**** MATERIAL FOR THIS EXERCISE

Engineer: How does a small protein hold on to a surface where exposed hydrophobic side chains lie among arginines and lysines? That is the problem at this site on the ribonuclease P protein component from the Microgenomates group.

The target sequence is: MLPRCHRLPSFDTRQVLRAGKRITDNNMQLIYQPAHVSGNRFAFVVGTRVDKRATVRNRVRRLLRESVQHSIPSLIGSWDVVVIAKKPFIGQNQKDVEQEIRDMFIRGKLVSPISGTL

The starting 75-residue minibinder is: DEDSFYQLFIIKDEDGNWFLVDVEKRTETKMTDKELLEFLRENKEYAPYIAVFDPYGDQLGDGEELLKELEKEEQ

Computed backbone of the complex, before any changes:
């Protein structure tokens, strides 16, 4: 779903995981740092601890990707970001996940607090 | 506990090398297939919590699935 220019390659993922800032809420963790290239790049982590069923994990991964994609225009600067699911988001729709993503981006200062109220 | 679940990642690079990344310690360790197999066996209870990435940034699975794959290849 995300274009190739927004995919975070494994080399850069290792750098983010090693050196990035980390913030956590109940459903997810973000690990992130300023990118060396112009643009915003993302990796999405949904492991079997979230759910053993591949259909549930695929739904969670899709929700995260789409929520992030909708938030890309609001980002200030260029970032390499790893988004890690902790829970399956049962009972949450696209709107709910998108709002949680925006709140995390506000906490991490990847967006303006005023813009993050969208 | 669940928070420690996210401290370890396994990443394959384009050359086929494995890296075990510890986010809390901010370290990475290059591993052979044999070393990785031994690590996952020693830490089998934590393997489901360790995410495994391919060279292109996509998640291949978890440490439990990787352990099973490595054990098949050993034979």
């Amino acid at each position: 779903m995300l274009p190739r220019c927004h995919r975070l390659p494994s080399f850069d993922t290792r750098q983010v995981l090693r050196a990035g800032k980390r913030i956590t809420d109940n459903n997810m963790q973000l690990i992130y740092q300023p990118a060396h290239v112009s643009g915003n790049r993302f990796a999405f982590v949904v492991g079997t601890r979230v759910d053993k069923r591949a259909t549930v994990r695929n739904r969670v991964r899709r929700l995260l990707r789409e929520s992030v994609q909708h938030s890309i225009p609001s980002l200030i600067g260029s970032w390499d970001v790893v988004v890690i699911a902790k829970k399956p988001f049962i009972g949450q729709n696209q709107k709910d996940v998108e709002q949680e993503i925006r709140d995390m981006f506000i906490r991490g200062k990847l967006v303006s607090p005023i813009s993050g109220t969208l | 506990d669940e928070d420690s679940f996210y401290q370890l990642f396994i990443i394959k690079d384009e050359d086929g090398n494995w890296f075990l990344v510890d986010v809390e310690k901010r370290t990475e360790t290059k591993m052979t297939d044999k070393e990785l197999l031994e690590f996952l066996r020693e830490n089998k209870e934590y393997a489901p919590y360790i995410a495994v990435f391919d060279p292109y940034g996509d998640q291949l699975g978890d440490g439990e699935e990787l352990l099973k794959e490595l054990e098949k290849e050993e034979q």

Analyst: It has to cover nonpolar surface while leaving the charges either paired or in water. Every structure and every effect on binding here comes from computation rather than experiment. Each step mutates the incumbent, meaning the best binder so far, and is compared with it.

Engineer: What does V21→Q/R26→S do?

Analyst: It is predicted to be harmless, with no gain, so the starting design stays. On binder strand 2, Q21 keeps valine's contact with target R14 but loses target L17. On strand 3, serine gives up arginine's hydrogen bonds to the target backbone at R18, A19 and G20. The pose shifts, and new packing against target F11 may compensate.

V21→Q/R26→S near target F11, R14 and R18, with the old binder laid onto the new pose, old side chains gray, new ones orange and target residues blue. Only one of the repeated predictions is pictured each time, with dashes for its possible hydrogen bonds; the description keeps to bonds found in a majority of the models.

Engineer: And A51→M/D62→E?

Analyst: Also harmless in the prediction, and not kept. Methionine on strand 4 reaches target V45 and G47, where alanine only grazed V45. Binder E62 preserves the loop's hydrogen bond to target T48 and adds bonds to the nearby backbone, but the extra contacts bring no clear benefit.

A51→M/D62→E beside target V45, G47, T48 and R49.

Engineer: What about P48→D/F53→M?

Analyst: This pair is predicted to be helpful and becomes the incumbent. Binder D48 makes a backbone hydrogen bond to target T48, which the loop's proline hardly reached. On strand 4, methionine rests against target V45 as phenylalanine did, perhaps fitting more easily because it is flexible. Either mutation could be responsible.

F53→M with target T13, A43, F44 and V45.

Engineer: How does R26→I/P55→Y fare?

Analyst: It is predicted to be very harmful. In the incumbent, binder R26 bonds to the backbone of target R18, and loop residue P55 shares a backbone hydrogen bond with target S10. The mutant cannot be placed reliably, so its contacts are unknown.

********

• [WHAT TO WORK ON]
Set down exactly the line with "Analyst: This pair" and each line after it up to the end of the records, adding nothing.

• [SOLUTION]
Analyst: This pair is predicted to be helpful and becomes the incumbent. Binder D48 makes a backbone hydrogen bond to target T48, which the loop's proline hardly reached. On strand 4, methionine rests against target V45 as phenylalanine did, perhaps fitting more easily because it is flexible. Either mutation could be responsible.

F53→M with target T13, A43, F44 and V45.

Engineer: How does R26→I/P55→Y fare?

Analyst: It is predicted to be very harmful. In the incumbent, binder R26 bonds to the backbone of target R18, and loop residue P55 shares a backbone hydrogen bond with target S10. The mutant cannot be placed reliably, so its contacts are unknown.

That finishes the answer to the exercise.